ASSIGNED TASK> Retyping the records exactly, down to the last line, is the whole job.

=== Begin Enclosure ===

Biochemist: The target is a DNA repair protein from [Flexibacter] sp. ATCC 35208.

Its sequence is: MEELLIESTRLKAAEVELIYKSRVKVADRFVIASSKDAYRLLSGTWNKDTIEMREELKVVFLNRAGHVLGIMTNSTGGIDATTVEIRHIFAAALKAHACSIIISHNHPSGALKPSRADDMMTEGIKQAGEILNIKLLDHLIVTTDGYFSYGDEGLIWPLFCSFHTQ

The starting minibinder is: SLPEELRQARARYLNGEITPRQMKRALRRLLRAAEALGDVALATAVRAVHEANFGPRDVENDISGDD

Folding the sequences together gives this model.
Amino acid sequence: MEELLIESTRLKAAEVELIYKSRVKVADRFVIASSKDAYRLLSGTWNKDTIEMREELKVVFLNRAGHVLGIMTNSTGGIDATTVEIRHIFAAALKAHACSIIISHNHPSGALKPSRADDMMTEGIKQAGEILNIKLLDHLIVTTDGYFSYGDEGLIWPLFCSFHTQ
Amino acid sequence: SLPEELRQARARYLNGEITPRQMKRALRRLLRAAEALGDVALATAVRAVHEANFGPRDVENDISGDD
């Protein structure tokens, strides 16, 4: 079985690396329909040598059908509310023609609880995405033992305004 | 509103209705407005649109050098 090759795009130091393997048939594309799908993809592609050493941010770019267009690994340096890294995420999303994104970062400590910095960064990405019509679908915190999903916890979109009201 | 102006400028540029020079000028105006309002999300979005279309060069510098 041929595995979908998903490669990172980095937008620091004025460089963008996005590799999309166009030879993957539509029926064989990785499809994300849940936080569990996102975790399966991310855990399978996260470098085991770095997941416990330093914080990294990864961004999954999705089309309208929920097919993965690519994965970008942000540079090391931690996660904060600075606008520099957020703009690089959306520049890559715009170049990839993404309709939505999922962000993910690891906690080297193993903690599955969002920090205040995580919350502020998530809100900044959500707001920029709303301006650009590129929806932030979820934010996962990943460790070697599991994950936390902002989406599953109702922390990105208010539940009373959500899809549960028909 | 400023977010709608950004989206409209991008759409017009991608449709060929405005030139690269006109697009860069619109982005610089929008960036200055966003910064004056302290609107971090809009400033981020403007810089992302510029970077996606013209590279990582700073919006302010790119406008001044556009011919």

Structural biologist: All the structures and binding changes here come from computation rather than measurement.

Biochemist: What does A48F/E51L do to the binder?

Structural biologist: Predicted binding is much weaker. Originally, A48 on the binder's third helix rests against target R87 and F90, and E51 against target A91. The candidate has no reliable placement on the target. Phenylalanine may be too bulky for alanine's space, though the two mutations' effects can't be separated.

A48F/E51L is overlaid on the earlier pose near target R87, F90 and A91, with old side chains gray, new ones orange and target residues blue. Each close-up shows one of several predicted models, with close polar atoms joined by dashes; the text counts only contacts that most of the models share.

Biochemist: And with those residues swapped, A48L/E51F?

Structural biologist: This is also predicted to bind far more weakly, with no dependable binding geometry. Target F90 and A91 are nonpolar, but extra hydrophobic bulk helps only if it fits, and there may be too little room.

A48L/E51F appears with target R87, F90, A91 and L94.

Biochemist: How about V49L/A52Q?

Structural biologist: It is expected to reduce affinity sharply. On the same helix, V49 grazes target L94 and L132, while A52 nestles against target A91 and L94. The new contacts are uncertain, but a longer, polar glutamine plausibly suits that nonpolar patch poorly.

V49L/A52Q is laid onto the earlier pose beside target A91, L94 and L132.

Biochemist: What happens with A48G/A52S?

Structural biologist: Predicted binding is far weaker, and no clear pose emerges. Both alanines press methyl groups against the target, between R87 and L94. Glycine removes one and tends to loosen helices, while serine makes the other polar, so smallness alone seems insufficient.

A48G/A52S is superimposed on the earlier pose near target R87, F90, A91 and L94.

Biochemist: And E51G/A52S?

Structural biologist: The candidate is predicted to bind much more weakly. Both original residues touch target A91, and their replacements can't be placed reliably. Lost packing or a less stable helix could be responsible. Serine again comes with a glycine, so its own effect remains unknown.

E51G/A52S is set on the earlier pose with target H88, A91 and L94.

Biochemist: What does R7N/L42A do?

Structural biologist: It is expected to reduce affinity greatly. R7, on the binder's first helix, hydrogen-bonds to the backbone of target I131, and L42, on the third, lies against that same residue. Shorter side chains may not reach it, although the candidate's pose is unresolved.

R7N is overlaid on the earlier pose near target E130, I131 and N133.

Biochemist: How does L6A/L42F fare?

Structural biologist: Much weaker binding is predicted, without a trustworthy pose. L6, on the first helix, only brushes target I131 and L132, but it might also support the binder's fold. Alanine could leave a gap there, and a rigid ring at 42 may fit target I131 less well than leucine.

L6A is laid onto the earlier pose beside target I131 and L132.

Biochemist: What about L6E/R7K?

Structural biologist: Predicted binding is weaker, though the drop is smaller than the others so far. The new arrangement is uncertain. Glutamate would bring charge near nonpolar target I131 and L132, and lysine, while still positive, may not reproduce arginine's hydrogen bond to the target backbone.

=== End Enclosure ===

EXERCISE SOLUTION>
Biochemist: The target is a DNA repair protein from [Flexibacter] sp. ATCC 35208.

Its sequence is: MEELLIESTRLKAAEVELIYKSRVKVADRFVIASSKDAYRLLSGTWNKDTIEMREELKVVFLNRAGHVLGIMTNSTGGIDATTVEIRHIFAAALKAHACSIIISHNHPSGALKPSRADDMMTEGIKQAGEILNIKLLDHLIVTTDGYFSYGDEGLIWPLFCSFHTQ

The starting minibinder is: SLPEELRQARARYLNGEITPRQMKRALRRLLRAAEALGDVALATAVRAVHEANFGPRDVENDISGDD

Folding the sequences together gives this model.
Amino acid sequence: MEELLIESTRLKAAEVELIYKSRVKVADRFVIASSKDAYRLLSGTWNKDTIEMREELKVVFLNRAGHVLGIMTNSTGGIDATTVEIRHIFAAALKAHACSIIISHNHPSGALKPSRADDMMTEGIKQAGEILNIKLLDHLIVTTDGYFSYGDEGLIWPLFCSFHTQ
Amino acid sequence: SLPEELRQARARYLNGEITPRQMKRALRRLLRAAEALGDVALATAVRAVHEANFGPRDVENDISGDD
């Protein structure tokens, strides 16, 4: 079985690396329909040598059908509310023609609880995405033992305004 | 509103209705407005649109050098 090759795009130091393997048939594309799908993809592609050493941010770019267009690994340096890294995420999303994104970062400590910095960064990405019509679908915190999903916890979109009201 | 102006400028540029020079000028105006309002999300979005279309060069510098 041929595995979908998903490669990172980095937008620091004025460089963008996005590799999309166009030879993957539509029926064989990785499809994300849940936080569990996102975790399966991310855990399978996260470098085991770095997941416990330093914080990294990864961004999954999705089309309208929920097919993965690519994965970008942000540079090391931690996660904060600075606008520099957020703009690089959306520049890559715009170049990839993404309709939505999922962000993910690891906690080297193993903690599955969002920090205040995580919350502020998530809100900044959500707001920029709303301006650009590129929806932030979820934010996962990943460790070697599991994950936390902002989406599953109702922390990105208010539940009373959500899809549960028909 | 400023977010709608950004989206409209991008759409017009991608449709060929405005030139690269006109697009860069619109982005610089929008960036200055966003910064004056302290609107971090809009400033981020403007810089992302510029970077996606013209590279990582700073919006302010790119406008001044556009011919």

Structural biologist: All the structures and binding changes here come from computation rather than measurement.

Biochemist: What does A48F/E51L do to the binder?

Structural biologist: Predicted binding is much weaker. Originally, A48 on the binder's third helix rests against target R87 and F90, and E51 against target A91. The candidate has no reliable placement on the target. Phenylalanine may be too bulky for alanine's space, though the two mutations' effects can't be separated.

A48F/E51L is overlaid on the earlier pose near target R87, F90 and A91, with old side chains gray, new ones orange and target residues blue. Each close-up shows one of several predicted models, with close polar atoms joined by dashes; the text counts only contacts that most of the models share.

Biochemist: And with those residues swapped, A48L/E51F?

Structural biologist: This is also predicted to bind far more weakly, with no dependable binding geometry. Target F90 and A91 are nonpolar, but extra hydrophobic bulk helps only if it fits, and there may be too little room.

A48L/E51F appears with target R87, F90, A91 and L94.

Biochemist: How about V49L/A52Q?

Structural biologist: It is expected to reduce affinity sharply. On the same helix, V49 grazes target L94 and L132, while A52 nestles against target A91 and L94. The new contacts are uncertain, but a longer, polar glutamine plausibly suits that nonpolar patch poorly.

V49L/A52Q is laid onto the earlier pose beside target A91, L94 and L132.

Biochemist: What happens with A48G/A52S?

Structural biologist: Predicted binding is far weaker, and no clear pose emerges. Both alanines press methyl groups against the target, between R87 and L94. Glycine removes one and tends to loosen helices, while serine makes the other polar, so smallness alone seems insufficient.

A48G/A52S is superimposed on the earlier pose near target R87, F90, A91 and L94.

Biochemist: And E51G/A52S?

Structural biologist: The candidate is predicted to bind much more weakly. Both original residues touch target A91, and their replacements can't be placed reliably. Lost packing or a less stable helix could be responsible. Serine again comes with a glycine, so its own effect remains unknown.

E51G/A52S is set on the earlier pose with target H88, A91 and L94.

Biochemist: What does R7N/L42A do?

Structural biologist: It is expected to reduce affinity greatly. R7, on the binder's first helix, hydrogen-bonds to the backbone of target I131, and L42, on the third, lies against that same residue. Shorter side chains may not reach it, although the candidate's pose is unresolved.

R7N is overlaid on the earlier pose near target E130, I131 and N133.

Biochemist: How does L6A/L42F fare?

Structural biologist: Much weaker binding is predicted, without a trustworthy pose. L6, on the first helix, only brushes target I131 and L132, but it might also support the binder's fold. Alanine could leave a gap there, and a rigid ring at 42 may fit target I131 less well than leucine.

L6A is laid onto the earlier pose beside target I131 and L132.

Biochemist: What about L6E/R7K?

Structural biologist: Predicted binding is weaker, though the drop is smaller than the others so far. The new arrangement is uncertain. Glutamate would bring charge near nonpolar target I131 and L132, and lysine, while still positive, may not reproduce arginine's hydrogen bond to the target backbone.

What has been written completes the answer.